Tata Consumer Products, Cipla, Dr Reddy’s Labs, Divis Labs and Reliance Industries were among the top losers on the Nifty. Gainers included SBI Life Insurance, ONGC, BPCL, Bajaj Finance and Adani Ports.
Here’s how experts see markets trading on Wednesday
Vinod Nair, Head of Research at Geojit Financial Services
Indian bourses opened with a strong grip but failed to hold onto their gains owing to weak international markets. As technology heavyweights continued to weigh on Wall Street equities, US futures slipped while European stocks struggled for direction. On the domestic market, gains in public sector banks were offset by weakness in pharma and auto stocks.

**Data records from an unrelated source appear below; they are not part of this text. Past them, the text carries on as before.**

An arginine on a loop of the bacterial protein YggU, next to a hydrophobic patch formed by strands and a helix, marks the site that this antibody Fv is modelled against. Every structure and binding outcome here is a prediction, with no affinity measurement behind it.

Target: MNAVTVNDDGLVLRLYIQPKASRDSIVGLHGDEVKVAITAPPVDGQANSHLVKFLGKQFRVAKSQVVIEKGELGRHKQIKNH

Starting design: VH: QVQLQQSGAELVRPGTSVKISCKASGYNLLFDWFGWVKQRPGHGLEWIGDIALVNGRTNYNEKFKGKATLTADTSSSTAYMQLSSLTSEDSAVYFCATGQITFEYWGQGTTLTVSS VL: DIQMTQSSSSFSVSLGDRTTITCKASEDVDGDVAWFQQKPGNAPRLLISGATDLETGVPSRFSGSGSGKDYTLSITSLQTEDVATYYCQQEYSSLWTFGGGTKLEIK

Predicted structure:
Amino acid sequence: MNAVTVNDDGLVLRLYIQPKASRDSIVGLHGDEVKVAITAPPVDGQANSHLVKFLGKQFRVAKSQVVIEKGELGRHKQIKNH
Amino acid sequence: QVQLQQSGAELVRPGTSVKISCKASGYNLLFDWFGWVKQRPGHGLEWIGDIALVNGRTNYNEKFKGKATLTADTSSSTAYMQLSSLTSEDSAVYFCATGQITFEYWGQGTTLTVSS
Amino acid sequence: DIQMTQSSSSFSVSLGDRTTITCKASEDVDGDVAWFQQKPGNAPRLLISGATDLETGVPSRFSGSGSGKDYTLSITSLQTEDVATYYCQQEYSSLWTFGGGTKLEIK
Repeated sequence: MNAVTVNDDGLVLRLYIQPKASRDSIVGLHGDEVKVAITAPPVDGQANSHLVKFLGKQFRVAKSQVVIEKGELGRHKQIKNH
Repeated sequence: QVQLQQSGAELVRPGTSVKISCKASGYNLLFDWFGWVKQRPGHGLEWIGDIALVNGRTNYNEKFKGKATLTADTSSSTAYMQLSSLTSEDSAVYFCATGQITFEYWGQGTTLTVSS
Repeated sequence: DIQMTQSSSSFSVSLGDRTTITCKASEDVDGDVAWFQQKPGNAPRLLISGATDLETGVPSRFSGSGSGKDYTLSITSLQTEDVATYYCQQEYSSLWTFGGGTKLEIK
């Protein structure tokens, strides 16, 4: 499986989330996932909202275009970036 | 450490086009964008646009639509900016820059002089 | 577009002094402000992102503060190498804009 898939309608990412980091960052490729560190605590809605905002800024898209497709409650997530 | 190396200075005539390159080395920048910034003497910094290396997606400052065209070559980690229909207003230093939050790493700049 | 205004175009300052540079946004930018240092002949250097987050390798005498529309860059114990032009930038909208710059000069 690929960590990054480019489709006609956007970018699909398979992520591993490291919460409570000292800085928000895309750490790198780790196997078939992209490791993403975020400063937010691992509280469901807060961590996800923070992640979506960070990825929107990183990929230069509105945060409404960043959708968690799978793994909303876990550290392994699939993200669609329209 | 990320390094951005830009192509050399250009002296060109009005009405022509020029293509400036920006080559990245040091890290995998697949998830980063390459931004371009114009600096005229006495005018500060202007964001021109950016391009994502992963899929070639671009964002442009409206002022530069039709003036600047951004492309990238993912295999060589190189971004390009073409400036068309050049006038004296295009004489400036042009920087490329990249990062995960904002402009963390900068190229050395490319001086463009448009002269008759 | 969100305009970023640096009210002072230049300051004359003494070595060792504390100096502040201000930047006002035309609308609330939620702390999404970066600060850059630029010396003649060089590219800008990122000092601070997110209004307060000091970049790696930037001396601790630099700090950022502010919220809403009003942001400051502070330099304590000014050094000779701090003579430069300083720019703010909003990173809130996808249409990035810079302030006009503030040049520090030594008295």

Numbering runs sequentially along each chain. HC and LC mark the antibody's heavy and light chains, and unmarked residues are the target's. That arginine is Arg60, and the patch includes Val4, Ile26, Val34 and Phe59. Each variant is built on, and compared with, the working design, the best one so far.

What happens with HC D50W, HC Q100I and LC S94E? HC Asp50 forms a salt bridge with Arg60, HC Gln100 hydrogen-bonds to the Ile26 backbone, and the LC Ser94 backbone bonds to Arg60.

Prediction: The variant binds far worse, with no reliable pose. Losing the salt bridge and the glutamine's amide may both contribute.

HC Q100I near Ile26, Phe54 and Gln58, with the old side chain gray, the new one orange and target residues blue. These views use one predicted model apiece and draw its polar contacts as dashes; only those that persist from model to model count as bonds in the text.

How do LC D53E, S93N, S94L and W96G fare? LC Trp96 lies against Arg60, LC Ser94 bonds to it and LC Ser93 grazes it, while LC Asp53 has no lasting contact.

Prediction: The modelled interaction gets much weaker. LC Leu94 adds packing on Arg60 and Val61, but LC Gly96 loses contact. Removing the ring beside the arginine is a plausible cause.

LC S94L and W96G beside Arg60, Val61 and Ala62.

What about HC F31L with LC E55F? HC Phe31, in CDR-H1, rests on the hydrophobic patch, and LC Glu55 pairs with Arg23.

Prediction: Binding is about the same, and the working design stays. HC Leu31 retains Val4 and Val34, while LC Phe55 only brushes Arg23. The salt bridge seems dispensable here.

Ashis Biswas, Head of Technical Research at CapitalVia Global Research
Nagaraj Shetti, Technical Research Analyst, HDFC Securities
After showing a fine upside recovery from the lows on Monday, Nifty witnessed a sharp sell on rises action on Tuesday and showed sharp weakness. After opening on an upside gap of 53 points, Nifty made an attempt to move up in the early part of the session. This is a negative indication and signals a lack of strength in the market to sustain highs or a sharp sell on rise is underway. This pattern could signal further weakness down to the immediate support of 14400 or lower in the short term.
A decisive move below 14,400 could pull Nifty down to a crucial lower support band of 14,200 -14,150 levels and that support area is expected to offer support for the market from the lower levels.

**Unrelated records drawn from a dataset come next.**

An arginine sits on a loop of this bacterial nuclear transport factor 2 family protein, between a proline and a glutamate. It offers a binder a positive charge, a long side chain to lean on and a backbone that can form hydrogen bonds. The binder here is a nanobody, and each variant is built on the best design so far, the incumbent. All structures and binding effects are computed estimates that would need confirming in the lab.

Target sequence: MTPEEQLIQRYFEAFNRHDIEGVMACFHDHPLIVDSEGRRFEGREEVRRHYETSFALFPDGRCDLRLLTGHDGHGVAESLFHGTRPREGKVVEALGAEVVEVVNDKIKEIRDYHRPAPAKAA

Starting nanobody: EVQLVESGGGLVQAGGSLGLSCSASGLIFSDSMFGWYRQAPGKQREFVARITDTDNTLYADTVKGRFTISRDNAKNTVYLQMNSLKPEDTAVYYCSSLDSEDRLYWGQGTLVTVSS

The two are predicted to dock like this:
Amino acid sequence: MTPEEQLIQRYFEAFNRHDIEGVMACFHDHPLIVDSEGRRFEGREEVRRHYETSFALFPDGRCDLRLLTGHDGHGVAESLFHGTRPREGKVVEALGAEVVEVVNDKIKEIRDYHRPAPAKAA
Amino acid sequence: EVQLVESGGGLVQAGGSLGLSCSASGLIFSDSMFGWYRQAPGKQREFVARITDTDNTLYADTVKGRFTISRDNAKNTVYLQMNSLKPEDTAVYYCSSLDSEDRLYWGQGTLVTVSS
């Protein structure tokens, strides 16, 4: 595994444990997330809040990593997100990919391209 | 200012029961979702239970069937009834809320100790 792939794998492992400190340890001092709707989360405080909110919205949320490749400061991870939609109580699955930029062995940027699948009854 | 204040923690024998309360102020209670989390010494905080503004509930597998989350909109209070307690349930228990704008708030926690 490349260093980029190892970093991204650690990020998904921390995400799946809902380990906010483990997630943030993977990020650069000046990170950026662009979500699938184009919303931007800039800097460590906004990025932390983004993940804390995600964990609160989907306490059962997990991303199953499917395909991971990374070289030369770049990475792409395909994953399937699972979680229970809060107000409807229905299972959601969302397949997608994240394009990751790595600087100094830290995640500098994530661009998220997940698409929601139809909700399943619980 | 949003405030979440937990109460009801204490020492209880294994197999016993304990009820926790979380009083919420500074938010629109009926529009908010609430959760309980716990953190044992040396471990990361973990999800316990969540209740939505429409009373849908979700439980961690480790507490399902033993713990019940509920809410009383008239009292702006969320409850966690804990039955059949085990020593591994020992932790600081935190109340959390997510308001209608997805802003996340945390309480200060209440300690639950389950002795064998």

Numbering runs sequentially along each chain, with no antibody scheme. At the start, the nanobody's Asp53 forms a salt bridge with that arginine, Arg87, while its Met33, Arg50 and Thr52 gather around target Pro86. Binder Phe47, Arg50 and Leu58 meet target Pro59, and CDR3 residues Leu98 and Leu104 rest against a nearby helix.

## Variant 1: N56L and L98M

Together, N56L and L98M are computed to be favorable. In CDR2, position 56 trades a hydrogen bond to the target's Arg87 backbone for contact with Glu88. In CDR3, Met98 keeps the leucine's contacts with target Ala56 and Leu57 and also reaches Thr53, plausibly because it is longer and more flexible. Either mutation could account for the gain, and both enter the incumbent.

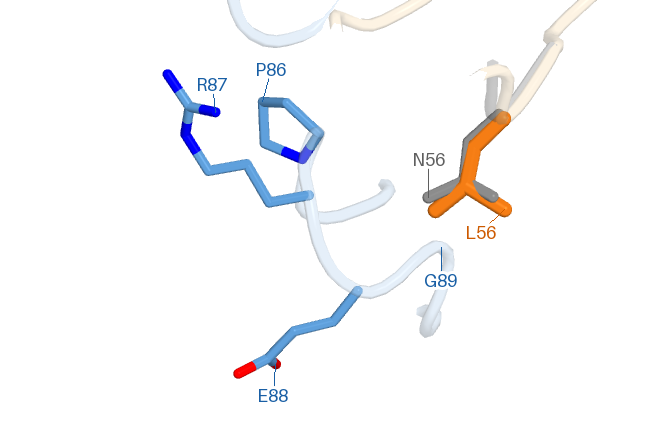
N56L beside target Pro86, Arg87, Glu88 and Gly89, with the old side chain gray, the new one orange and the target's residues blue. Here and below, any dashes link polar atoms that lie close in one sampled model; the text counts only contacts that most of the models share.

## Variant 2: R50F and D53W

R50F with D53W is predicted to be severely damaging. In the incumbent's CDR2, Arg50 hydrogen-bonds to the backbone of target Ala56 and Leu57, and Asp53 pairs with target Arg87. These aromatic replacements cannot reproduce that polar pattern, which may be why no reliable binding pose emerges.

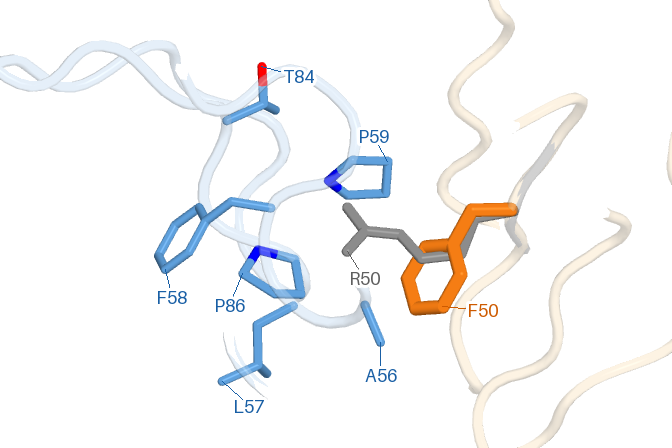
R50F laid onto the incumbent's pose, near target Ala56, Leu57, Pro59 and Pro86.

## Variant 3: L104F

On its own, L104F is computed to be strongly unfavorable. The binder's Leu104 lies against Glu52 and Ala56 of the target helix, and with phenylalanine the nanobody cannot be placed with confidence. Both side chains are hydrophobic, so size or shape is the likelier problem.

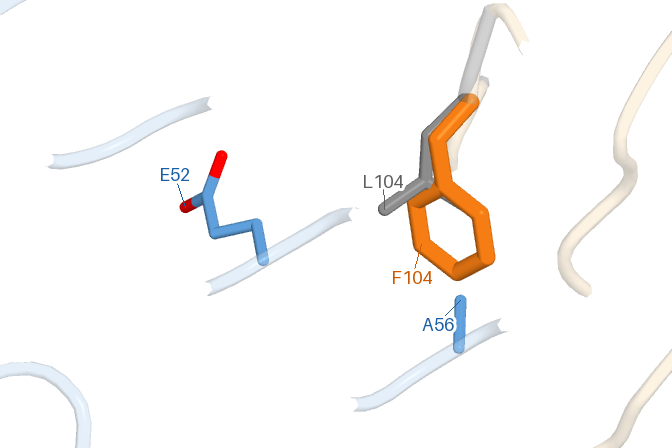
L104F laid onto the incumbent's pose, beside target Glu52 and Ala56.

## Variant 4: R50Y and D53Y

Nifty as per the weekly chart indicates that the market is struggling to sustain the highs, after a fine intra-week up move of last week.
The lack of strength to sustain the highs continued in the market and the fine upside bounce of the previous session has been negated. The market could slide down further and the next set of supports are seen around 14400 and the next 14200-14150 levels, where one may expect another round of upside bounce from the lows. On the way up 14,600-14,650 could act as a hurdle.